When I grew up, I understood that how football is not just a game. It was more complicated than everybody could imagine. The First time I saw that the National football team carried out a huge frame of Atatollah Khamenei, I told myself what it means! It was an appealing road to use the popularity of players who basically had no idea of politics and could hold everybody’s picture….

World cup, more than ever has turned to a political events for the Islamic officials….When I heard that CNN put a poll on its website to asked people that Iran can go to World Cup or not, because of its nuclear activities, I was socked. I remember the last game of the Iran’s team when they beat Bahrain and flew to Germany. I was among the people and I enjoyed this victory like them. I can not forget the sense of joy which was poured everywhere. It was just last June in 2004.

I made this clip just to remind how Iranians like football. How they look at this game and how it makes them cheerful and passionate. Pictures you see at this clip are taken by me and the video of people too. I made it before the world cup. However they got feeble result I prefer to remember the cheerfulness of people.

Sunday, July 02, 2006

Why don’t they get lessons from what they did with the earlier prisoners in the past?

The minister of intelligence finally announced the reason behind arrest of the Iranian scholar Ramin Jahanbegloo:

"The United States is pursuing efforts to start soft revolution in Iran and in many other countries and Mr. Jahanbegloo's arrest can be defined as part of that," ISNA quoted Mr. Mohseni-Ejei as saying."Mr. Jahanbegloo had an assignment and the intelligence apparatus became suspicious at the scale of his activities and resources" at his disposal, he said"
This is what everybody could imagine. Most of the journalists and intellectuals, who arrested during the last years, are charged as a tool for changing the Islamic Republic by the US and its agencies and therefore doing something against the national security. I wrote a piece on this topic before. The Islamic regime is so suspicious about the role of civil society actors such as journalists, intellectuals and academics. Jahanbegloo was among the optimist scholars who care about the Iranian society by putting all their efforts on changing the social and political life by increasing people’s conciseness, education, dialogue and bringing up questions.

I can imagine Ramin in the jail. I can imagine how the prison guards and interrogators treat him. In such
a situation, people’s life becomes a tool just to destroy their personality and character. They don’t listen to people like Ramin at the jail. They just try to prove that their paranoia exists. They will be satisfied just when prisoners say “yes” to their requests. So, there is no dialogue in detention. Just a monologue, just intimidation and inspiring fear to approve that their paranoia about the “others”is right. That’s why Ramin’s situation is worse than the past. Two months after his arrest, it seems they are going to make him as a forewarning tool for the rest of civil society….

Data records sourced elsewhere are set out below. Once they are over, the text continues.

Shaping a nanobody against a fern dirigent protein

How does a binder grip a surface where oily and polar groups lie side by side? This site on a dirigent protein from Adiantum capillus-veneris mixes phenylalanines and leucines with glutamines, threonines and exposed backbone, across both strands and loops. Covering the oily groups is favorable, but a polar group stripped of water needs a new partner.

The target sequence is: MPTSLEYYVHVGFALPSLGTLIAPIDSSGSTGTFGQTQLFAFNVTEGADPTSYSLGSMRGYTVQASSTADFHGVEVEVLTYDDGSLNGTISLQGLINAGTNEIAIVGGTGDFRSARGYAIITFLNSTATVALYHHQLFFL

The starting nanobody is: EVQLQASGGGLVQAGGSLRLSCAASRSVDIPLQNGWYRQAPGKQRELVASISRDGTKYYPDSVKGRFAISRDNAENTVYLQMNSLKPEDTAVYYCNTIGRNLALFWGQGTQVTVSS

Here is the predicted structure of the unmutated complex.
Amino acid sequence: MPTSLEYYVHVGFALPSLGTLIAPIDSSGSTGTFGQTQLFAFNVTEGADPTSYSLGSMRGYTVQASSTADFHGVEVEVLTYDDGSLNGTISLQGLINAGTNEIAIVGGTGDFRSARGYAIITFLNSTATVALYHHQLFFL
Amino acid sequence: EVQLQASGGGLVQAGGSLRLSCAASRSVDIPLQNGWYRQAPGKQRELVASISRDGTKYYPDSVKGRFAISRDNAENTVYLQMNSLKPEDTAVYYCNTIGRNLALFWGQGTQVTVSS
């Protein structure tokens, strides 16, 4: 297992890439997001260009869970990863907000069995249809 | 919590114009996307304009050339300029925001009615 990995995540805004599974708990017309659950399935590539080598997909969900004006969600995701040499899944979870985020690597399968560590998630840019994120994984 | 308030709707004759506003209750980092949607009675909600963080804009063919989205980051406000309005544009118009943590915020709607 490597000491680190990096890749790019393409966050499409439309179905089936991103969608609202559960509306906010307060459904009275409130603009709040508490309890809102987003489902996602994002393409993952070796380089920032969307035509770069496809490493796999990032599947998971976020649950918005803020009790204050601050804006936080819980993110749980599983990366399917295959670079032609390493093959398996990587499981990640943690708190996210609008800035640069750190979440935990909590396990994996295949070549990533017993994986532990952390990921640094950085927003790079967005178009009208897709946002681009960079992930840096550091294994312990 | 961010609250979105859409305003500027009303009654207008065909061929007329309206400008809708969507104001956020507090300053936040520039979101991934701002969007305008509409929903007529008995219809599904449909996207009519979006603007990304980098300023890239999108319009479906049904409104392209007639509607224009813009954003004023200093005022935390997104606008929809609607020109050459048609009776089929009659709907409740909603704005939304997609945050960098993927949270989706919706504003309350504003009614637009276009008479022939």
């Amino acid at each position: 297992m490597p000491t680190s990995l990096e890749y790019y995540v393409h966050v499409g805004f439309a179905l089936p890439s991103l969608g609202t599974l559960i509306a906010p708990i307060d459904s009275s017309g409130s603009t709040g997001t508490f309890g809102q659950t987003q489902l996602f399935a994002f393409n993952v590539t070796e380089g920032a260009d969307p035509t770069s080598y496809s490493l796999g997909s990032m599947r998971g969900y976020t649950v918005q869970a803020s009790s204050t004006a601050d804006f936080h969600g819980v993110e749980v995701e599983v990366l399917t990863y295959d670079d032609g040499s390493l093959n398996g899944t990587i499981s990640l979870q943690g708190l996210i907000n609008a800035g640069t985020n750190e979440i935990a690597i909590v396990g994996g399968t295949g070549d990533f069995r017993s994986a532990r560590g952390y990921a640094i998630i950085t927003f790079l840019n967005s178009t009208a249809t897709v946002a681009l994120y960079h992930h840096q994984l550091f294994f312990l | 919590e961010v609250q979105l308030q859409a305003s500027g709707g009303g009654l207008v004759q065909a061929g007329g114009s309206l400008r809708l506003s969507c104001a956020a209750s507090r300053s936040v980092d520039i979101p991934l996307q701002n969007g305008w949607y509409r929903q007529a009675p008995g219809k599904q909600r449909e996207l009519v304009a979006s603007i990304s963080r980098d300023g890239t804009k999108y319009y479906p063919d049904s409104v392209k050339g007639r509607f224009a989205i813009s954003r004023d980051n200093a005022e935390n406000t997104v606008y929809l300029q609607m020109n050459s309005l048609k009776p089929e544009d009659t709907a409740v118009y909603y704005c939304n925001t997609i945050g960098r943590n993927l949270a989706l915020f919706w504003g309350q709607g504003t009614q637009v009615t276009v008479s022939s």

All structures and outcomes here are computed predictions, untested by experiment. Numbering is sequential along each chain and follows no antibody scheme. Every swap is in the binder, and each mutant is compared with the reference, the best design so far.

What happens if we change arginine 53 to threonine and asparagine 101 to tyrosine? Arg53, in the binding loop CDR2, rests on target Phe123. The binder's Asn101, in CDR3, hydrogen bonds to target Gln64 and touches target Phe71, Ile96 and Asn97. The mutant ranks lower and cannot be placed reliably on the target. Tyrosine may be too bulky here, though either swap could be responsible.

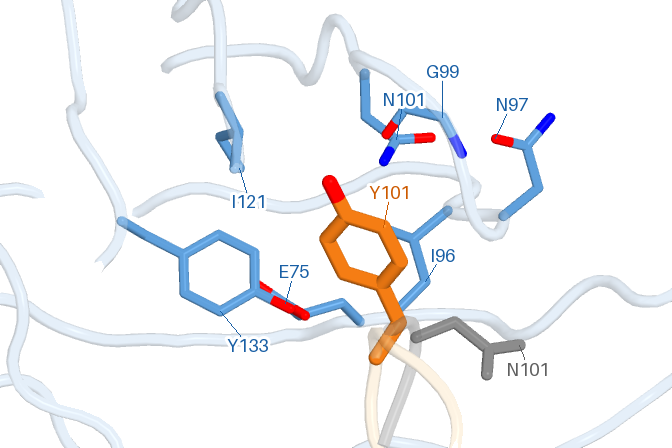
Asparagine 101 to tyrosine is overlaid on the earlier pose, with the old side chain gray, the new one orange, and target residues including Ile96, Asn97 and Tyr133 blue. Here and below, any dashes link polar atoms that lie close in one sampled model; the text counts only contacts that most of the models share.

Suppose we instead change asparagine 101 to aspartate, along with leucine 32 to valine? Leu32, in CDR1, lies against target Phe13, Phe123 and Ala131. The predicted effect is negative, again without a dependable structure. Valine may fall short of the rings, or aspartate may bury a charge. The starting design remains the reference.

I remember the similar days. When I was in the prison, I was facing with the same story. I couldn’t imagine how their mistrust was deep…most of the journalists who have been arrested during the last months have comparable stories…. I saw some horrible things inside detention that I heard before about it. before the detention period I thought they are all just stories that are created by people’s imagination and are not real. but, it was real. Unbelievable! However, one day prisoners come out and will tell the whole story…and everybody will hear it…and the question is always on the table, “why don’t they get lessons from what they did with the earlier prisoners in the past? Isn’t it really a big question?

I met some of the Iranian bloggers who live in California in Berkeley, Strada Café. I know them just by looking at their blogs regularly and it was a good chance to meet them face to face. The amazing point about this meeting was the diversity. Niki organized the meeting and I met the Author of “let me, “Tell you, Where I’ve been”, Persis Karim. I am going to write a comment on her book. I like the idea behind this book…She was so kind, friendly and tranquil.